How to prepare for a job interview at Roku, Inc.
✨Brush Up on Your Coding Skills
For a full-time software engineering role, it's crucial that we stay sharp with our coding abilities. Expect technical questions that might involve solving problems on the spot or discussing algorithms. Practise on platforms like LeetCode or HackerRank to get comfortable with the types of questions that often come up.

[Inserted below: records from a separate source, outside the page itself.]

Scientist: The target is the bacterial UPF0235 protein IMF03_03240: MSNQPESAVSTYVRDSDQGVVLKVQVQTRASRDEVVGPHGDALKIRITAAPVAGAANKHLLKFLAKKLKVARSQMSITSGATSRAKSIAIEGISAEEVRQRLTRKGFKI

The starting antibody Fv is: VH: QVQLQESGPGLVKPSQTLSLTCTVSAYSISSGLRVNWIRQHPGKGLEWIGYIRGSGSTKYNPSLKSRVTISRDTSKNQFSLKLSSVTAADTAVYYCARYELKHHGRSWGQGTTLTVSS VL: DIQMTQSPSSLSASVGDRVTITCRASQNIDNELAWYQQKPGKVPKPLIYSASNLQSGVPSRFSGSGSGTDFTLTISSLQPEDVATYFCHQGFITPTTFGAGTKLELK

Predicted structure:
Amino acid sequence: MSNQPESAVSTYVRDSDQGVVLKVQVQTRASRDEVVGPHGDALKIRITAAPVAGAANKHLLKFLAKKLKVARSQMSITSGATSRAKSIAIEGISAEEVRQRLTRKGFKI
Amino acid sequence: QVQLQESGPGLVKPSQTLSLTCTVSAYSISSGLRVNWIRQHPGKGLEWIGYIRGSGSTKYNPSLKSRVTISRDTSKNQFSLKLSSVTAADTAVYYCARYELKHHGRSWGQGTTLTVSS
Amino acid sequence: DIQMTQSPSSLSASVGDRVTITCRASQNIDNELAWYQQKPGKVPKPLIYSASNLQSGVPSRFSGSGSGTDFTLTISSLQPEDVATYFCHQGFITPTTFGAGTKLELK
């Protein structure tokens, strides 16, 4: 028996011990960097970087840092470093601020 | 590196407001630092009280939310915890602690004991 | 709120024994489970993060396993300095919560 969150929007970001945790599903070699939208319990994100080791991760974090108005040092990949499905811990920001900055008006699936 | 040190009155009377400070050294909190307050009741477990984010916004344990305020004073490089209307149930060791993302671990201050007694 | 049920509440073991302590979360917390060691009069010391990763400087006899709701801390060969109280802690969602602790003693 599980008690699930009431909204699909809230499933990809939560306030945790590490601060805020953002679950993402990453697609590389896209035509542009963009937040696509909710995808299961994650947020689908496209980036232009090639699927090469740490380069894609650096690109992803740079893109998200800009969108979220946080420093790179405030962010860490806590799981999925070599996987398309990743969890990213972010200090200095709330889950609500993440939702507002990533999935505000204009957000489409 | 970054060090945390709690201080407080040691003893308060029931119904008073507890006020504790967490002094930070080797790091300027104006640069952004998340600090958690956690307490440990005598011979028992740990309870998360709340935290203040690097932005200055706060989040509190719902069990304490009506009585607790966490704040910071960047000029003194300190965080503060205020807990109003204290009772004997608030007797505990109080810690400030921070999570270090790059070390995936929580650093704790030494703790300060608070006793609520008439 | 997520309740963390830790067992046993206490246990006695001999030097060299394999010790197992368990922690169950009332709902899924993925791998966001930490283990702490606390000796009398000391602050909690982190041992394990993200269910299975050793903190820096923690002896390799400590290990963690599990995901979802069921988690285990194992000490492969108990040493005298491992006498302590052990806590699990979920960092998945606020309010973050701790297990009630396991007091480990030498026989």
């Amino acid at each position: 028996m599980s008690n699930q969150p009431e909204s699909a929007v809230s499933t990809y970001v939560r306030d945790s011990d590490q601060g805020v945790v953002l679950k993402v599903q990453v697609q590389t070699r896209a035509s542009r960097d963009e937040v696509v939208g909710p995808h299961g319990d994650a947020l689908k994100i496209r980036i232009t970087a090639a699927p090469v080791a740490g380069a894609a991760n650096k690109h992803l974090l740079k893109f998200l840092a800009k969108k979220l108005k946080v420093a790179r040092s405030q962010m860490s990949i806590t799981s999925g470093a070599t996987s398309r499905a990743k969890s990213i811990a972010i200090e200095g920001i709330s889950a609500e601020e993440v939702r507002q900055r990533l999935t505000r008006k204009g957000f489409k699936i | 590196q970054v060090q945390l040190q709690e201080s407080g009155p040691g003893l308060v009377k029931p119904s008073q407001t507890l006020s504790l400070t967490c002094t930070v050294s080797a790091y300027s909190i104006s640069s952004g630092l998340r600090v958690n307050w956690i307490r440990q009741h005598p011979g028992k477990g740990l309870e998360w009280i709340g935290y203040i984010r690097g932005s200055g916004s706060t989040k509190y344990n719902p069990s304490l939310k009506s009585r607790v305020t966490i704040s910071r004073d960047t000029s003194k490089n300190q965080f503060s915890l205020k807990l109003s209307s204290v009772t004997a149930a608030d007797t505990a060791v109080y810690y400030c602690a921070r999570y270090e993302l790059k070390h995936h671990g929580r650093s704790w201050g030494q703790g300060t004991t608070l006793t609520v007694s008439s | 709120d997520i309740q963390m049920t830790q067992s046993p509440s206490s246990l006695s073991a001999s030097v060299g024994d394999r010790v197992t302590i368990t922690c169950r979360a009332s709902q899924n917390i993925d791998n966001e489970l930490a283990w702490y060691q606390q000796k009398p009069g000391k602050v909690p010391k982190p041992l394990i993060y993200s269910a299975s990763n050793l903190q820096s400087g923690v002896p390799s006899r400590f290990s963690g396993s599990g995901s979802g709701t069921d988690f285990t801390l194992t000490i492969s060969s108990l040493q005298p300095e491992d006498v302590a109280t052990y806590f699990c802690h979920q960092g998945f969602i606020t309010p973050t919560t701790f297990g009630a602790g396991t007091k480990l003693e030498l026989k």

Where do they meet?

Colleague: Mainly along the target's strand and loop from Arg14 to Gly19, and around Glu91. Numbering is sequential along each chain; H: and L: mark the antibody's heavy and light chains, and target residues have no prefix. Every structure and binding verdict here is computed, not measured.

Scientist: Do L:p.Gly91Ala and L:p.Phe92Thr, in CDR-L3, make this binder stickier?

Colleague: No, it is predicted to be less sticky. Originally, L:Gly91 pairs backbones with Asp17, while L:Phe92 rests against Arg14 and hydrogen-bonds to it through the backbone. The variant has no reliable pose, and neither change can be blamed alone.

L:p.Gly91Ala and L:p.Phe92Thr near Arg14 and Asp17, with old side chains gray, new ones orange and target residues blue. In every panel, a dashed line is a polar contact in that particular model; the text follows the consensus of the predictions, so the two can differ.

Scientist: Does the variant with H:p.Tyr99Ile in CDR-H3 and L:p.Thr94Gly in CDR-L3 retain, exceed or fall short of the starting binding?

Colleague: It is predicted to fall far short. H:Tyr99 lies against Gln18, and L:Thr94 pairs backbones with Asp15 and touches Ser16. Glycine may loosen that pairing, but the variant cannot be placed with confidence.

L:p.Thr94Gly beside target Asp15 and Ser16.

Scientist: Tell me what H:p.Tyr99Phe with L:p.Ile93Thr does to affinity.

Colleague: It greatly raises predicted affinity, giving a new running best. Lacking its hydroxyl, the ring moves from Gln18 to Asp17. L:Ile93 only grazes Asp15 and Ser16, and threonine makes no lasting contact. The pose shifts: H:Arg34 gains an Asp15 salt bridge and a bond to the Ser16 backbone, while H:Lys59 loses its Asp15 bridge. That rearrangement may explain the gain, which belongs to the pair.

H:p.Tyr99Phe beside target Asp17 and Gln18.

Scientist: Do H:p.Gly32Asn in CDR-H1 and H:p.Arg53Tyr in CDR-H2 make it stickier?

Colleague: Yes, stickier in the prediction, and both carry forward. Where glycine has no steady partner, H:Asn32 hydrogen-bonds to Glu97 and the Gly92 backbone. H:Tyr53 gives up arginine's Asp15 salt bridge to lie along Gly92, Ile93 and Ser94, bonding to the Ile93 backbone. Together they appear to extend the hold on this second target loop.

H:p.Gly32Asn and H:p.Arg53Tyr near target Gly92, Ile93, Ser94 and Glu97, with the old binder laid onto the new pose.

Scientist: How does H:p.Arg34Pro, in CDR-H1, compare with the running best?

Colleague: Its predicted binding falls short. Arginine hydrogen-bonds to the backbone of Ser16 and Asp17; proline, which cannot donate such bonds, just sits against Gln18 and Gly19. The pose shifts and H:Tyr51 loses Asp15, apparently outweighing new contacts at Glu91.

✨Know Your Tools and Frameworks
Make sure we’re well-acquainted with the tools and technologies listed in the job description. Familiarise ourselves with any specific frameworks or programming languages mentioned. If Roku, Inc. uses React or Node.js, for instance, be ready to discuss how we’ve used them in previous projects or coursework.
✨Showcase Your Projects
Bring along a portfolio that highlights our best work. This could be code samples, GitHub repositories, or any side projects we’ve built. Make sure we can talk through our thought process for each project, especially the challenges we faced and how we solved them—this shows our problem-solving skills in action.
✨Prepare for Behavioural Questions
While technical skills are key, full-time positions also require cultural fit. Be ready to discuss our previous experiences and how we handle teamwork, conflict, and deadlines. Brush up on the STAR method—Situation, Task, Action, Result—to clearly articulate our past experiences when discussing how we've contributed to a team.